Task brief:
Below are entries. Pull out all lines containing "minibinder".
=== Section Start ===
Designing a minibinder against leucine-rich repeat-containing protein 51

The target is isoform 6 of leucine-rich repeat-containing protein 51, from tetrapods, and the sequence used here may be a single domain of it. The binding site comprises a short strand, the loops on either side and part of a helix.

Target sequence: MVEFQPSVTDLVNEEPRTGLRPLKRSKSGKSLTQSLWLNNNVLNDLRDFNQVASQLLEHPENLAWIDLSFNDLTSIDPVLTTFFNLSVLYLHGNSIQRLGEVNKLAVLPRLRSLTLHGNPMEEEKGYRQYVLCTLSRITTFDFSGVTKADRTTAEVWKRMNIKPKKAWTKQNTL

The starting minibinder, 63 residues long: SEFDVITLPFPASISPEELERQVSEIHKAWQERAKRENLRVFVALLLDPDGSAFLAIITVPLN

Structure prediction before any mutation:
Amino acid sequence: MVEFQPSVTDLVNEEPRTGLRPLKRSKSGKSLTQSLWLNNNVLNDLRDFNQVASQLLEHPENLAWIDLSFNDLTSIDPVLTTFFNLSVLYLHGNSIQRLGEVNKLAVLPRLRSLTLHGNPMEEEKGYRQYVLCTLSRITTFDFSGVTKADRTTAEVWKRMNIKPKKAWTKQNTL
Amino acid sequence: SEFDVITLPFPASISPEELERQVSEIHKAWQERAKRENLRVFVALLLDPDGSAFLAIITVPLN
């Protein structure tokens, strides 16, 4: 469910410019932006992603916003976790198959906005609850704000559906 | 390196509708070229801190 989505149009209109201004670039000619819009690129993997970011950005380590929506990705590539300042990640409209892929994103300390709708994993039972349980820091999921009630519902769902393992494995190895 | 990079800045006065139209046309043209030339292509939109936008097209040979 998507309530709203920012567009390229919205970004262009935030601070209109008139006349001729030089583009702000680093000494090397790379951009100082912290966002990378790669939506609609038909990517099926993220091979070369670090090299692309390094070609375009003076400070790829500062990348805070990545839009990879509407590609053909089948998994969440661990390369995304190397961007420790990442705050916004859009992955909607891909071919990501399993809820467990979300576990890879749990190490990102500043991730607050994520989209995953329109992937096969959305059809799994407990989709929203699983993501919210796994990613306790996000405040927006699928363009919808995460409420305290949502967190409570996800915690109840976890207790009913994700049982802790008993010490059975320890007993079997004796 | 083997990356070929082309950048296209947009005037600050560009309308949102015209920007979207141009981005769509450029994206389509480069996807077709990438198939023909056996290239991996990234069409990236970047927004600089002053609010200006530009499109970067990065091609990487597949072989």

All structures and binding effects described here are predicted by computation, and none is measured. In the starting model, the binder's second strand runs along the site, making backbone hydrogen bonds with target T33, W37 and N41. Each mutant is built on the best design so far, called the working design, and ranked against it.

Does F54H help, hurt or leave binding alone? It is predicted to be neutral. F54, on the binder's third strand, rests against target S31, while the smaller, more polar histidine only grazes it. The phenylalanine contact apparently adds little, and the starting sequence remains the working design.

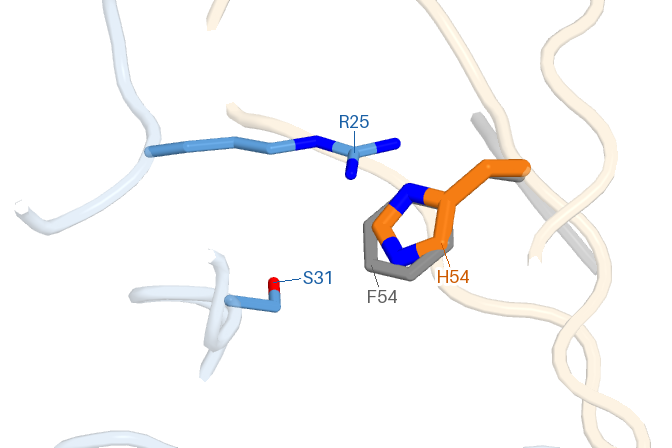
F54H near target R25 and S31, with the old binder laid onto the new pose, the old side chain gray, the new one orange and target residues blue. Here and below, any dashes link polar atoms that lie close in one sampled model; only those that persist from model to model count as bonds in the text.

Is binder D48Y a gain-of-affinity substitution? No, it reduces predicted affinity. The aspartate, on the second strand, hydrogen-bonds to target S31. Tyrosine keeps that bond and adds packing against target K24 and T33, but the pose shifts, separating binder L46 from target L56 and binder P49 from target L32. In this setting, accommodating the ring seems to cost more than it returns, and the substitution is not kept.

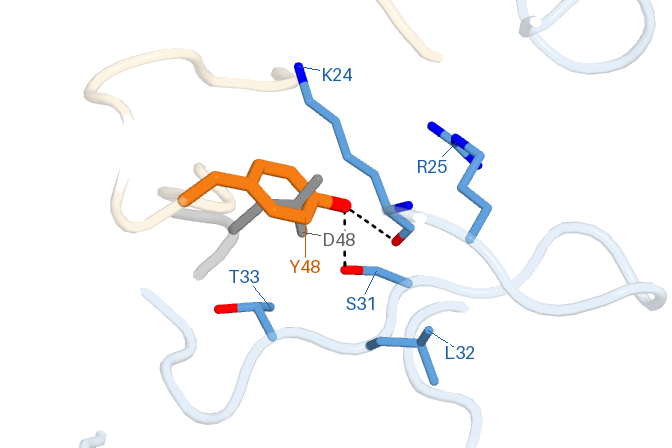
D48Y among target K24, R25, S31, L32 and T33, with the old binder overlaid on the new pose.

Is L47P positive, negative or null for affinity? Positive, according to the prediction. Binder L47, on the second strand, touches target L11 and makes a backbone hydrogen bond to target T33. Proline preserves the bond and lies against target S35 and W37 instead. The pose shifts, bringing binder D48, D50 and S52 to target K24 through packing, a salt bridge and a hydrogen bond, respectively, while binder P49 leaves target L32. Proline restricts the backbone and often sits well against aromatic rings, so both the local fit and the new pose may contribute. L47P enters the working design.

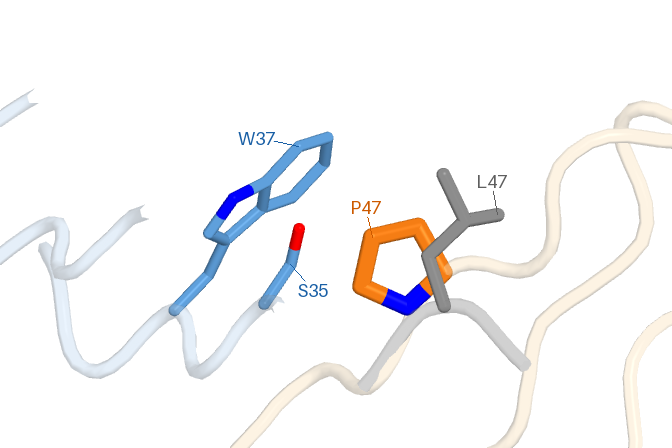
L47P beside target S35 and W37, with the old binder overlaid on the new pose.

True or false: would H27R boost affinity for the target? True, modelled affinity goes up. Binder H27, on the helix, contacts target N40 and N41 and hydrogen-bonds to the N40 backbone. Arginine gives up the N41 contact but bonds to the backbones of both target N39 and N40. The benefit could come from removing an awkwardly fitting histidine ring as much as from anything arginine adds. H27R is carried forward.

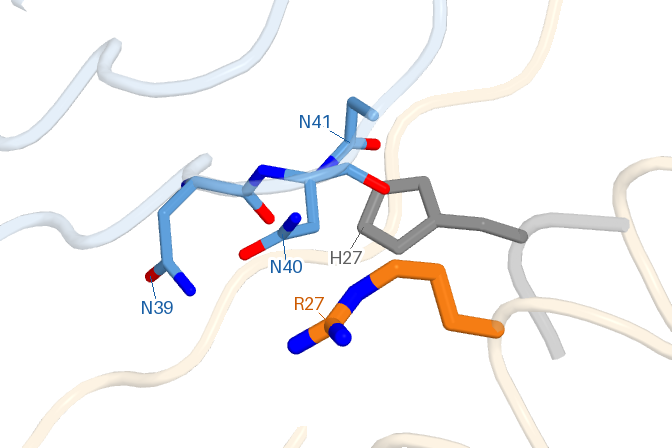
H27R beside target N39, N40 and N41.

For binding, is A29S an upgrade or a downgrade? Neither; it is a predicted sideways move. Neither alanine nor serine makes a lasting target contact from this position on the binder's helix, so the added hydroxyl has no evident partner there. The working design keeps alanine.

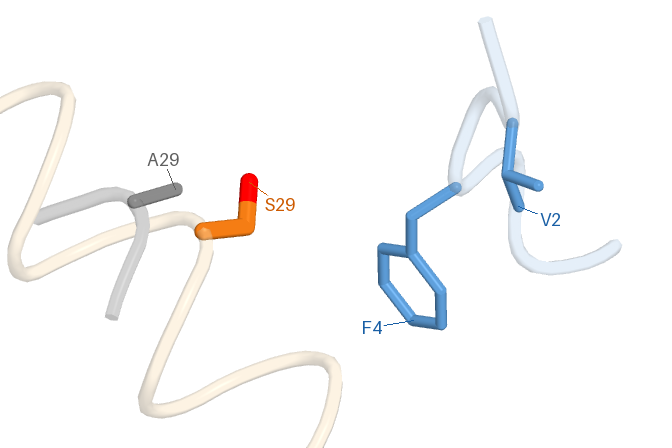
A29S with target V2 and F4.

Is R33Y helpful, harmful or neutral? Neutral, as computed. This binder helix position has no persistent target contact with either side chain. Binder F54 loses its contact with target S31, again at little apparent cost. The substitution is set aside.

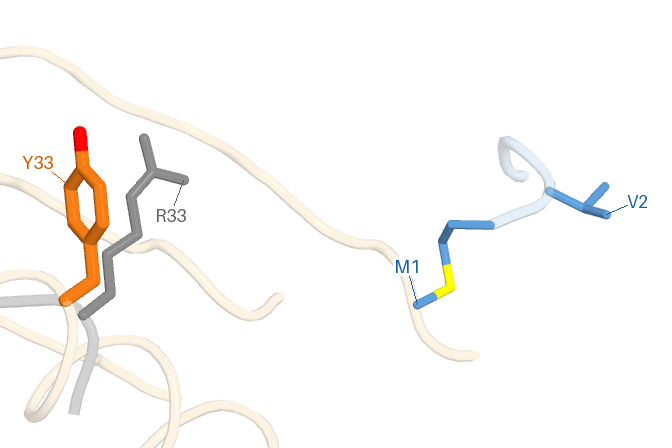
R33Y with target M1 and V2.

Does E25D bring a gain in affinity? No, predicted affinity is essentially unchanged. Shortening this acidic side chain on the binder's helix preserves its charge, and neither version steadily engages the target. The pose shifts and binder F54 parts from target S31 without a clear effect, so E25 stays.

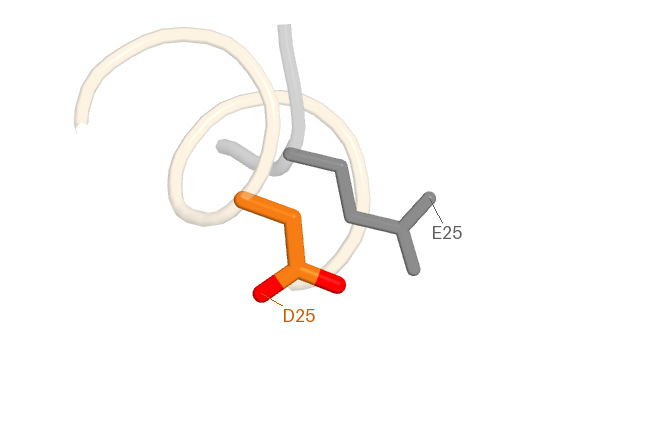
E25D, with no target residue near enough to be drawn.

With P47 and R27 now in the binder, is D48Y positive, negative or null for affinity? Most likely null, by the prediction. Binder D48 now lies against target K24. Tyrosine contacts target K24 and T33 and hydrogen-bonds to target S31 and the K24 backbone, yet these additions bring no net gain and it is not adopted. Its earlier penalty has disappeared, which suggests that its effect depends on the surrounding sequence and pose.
=== Section End ===
Task answer:
Designing a minibinder against leucine-rich repeat-containing protein 51
The starting minibinder, 63 residues long: SEFDVITLPFPASISPEELERQVSEIHKAWQERAKRENLRVFVALLLDPDGSAFLAIITVPLN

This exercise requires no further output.